Что я мог на это ответить? Меня охватила печаль. Я взглянул на мать. Широкоскулое, умное лицо под волосами, едва тронутыми сединой. Она все еще была привлекательной, а на свадебной фотографии, висевшей в гостиной, выглядела просто красавицей. Наверное, они любили друг друга до женитьбы, хотя из детства мне помнились только короткие обмены колкостями, которые позже переросли в ссоры. С тех пор как я уехал отсюда, в доме воцарилось молчание.
Отец подбросил меня до Кингз Линн. Когда я выходил из машины, он внезапно окликнул меня.
– Ник?
– Да?
– Если что-то услышишь о хороших акциях, дай знать старику, хорошо?
Он подмигнул.
Я вымученно улыбнулся и захлопнул дверцу автомобиля. В поезде, уносившем меня прочь, я почувствовал огромное облегчение.
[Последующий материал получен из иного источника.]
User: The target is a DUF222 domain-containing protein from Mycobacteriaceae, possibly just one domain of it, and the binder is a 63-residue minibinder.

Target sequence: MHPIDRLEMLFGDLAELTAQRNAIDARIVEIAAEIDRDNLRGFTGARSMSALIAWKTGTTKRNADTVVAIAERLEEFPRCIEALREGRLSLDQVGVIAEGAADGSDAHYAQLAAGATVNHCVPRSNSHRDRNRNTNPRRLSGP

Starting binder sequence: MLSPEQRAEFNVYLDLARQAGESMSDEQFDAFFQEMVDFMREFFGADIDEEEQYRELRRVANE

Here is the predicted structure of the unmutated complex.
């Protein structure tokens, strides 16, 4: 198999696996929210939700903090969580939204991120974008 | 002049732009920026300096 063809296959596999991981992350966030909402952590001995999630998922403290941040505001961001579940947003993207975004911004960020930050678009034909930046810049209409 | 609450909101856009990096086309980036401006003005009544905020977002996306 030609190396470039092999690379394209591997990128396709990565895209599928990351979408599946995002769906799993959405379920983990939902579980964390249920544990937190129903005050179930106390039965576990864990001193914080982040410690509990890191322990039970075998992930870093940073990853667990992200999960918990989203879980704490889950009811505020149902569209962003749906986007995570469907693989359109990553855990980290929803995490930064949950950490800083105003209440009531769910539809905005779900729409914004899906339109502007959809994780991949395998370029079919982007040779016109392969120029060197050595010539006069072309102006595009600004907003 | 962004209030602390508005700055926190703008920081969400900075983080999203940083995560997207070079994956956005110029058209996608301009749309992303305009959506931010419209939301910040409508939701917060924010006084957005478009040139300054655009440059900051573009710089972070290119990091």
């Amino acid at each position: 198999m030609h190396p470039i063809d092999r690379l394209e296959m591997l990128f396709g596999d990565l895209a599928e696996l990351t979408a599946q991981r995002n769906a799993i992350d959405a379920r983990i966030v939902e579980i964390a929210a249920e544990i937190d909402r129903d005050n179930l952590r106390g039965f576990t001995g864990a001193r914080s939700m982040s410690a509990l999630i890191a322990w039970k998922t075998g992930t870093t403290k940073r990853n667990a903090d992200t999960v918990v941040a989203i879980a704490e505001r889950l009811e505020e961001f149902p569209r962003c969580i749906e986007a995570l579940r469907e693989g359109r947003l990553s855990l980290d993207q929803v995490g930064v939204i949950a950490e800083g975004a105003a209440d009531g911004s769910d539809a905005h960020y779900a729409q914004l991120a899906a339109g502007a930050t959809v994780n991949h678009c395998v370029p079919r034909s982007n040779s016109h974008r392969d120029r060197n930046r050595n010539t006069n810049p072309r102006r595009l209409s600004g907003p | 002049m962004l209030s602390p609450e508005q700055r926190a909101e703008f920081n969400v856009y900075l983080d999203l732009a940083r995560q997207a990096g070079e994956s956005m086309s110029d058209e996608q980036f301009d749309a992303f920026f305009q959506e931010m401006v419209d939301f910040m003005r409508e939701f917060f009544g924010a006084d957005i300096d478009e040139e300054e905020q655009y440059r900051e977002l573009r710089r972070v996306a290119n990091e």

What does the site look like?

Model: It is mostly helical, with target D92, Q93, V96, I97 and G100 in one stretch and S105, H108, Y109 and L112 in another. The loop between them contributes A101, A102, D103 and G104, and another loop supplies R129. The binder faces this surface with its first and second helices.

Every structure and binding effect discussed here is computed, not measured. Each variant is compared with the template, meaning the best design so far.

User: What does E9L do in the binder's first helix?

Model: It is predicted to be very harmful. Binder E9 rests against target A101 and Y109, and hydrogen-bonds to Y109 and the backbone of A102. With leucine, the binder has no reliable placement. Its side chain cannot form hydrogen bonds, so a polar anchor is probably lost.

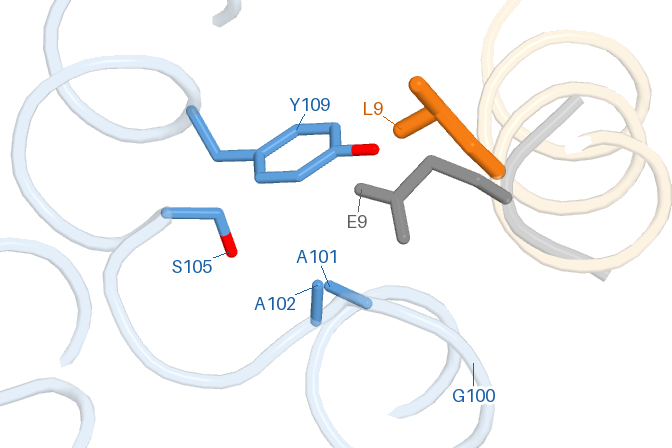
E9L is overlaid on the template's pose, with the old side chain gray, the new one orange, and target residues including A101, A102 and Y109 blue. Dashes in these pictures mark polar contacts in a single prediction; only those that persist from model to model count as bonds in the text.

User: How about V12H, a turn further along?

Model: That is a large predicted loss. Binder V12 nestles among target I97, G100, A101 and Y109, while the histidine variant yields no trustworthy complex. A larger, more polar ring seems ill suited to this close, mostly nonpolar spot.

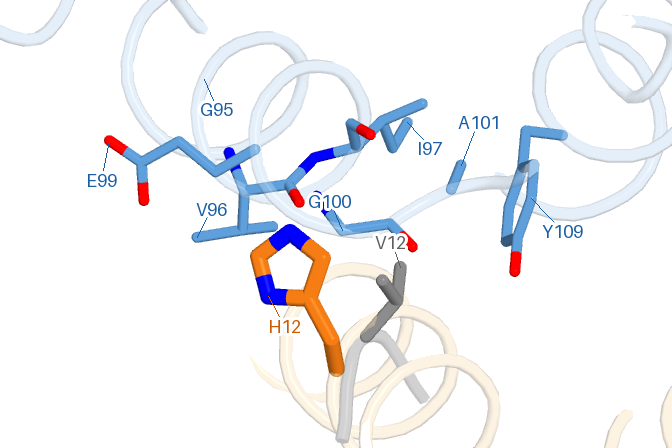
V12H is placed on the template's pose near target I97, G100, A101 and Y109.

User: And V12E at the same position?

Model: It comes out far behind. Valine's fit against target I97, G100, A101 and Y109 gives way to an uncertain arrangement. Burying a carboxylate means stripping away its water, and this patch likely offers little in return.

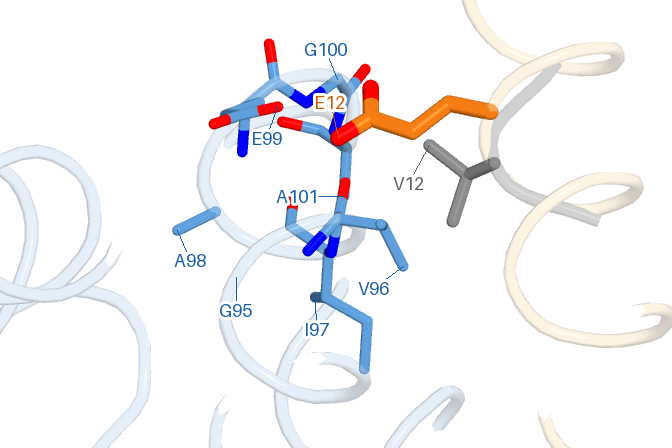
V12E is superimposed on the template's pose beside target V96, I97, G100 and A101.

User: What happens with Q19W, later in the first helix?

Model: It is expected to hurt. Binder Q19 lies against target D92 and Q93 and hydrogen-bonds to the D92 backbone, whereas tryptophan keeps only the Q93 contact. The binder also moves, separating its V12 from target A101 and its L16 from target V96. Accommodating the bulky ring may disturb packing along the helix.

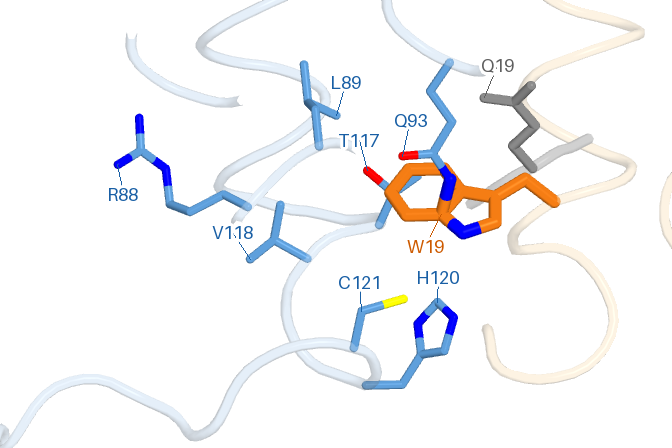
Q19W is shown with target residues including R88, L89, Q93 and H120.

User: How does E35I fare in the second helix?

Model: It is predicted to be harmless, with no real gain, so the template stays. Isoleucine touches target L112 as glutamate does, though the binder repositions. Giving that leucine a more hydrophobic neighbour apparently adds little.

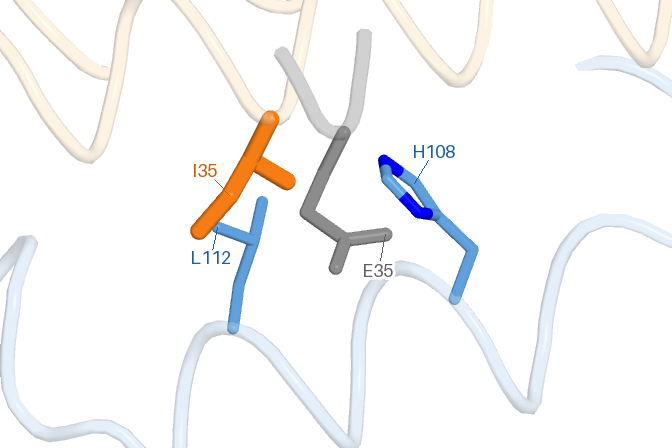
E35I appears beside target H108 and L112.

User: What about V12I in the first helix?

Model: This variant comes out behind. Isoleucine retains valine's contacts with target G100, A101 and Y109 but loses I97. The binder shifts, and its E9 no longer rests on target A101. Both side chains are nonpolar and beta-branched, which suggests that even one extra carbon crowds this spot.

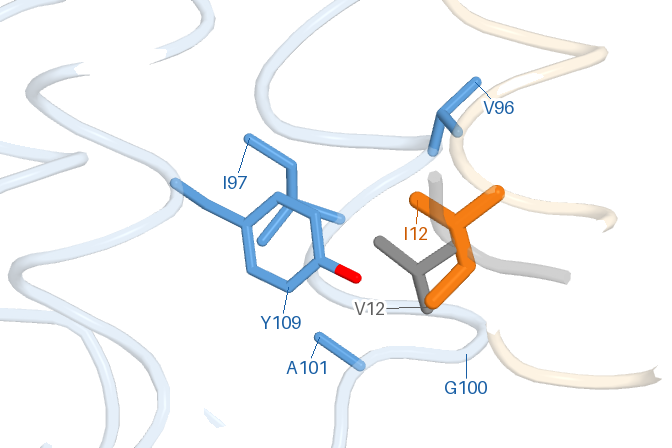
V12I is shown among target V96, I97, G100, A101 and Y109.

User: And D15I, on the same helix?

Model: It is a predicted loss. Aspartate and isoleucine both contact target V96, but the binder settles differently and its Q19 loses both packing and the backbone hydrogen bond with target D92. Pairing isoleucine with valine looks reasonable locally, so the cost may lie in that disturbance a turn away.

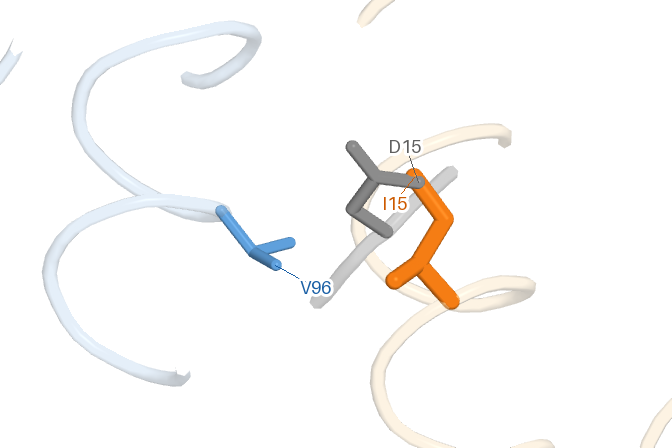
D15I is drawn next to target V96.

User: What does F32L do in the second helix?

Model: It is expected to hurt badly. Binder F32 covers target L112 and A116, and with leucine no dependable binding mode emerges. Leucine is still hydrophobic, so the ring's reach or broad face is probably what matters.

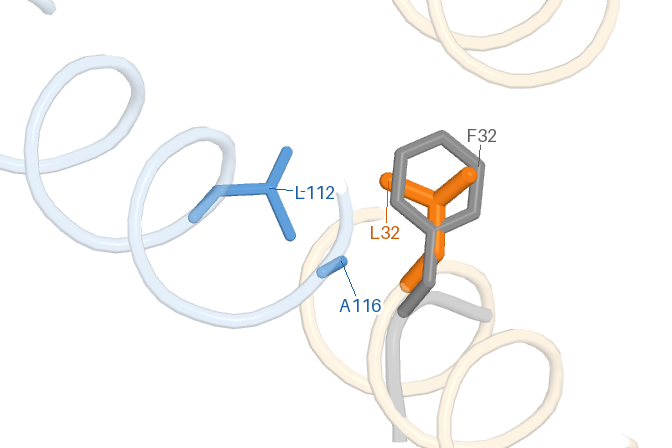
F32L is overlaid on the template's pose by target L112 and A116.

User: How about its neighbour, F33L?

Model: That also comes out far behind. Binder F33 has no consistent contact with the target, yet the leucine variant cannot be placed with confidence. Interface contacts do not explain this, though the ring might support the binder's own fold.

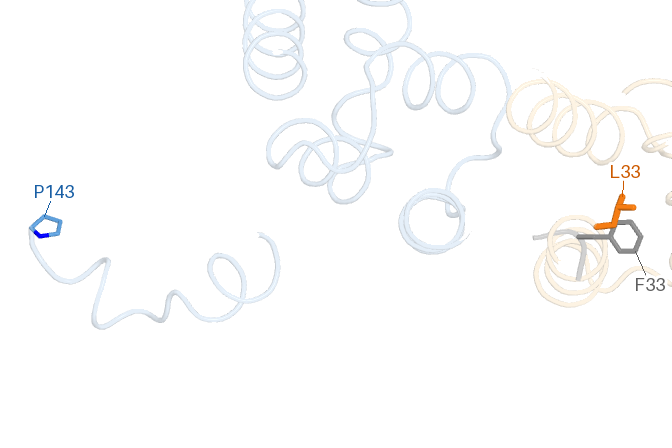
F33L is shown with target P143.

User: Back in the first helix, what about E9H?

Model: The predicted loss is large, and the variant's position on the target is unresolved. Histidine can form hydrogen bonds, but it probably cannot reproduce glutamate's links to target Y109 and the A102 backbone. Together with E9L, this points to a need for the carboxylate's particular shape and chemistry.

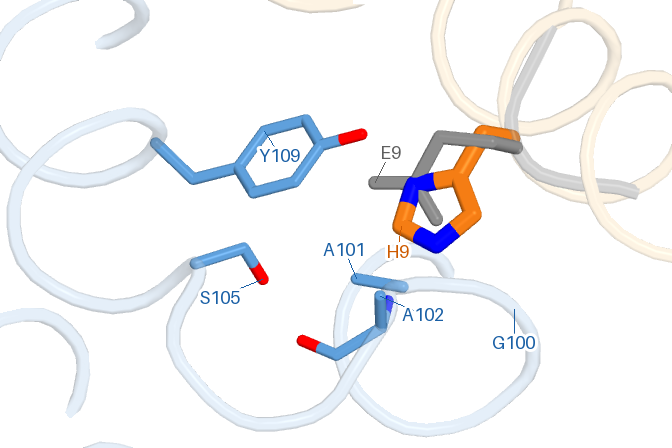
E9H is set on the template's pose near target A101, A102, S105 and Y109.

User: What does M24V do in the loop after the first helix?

Безлюдные вересковые пустоши пролетали за грязными окнами поезда. Я думал о том Сити, каким видел его мой отец. Ланчи, выпивки, разговоры, взаимовыручка, попытки выловить хорошую сделку. Это было так непохоже на безупречно отлаженную работу машины под названием Dekker, крутящейся в сверкающей гигантской башне и перегоняющей миллиарды долларов с одного конца планеты в другой. Но были и общие постулаты. И в его мире, и в моем сделка была всем. Ты помогал друзьям, давил врагов и добывал самый лучший контракт. А потом казался себе очень опытным и очень умным.
Из нависших мрачных туч на пустоши хлынул дождь, тяжелыми сердитыми каплями забарабанивший по окнам. Я откинулся на спинку сиденья. Сейчас я не казался себе таким уж умным.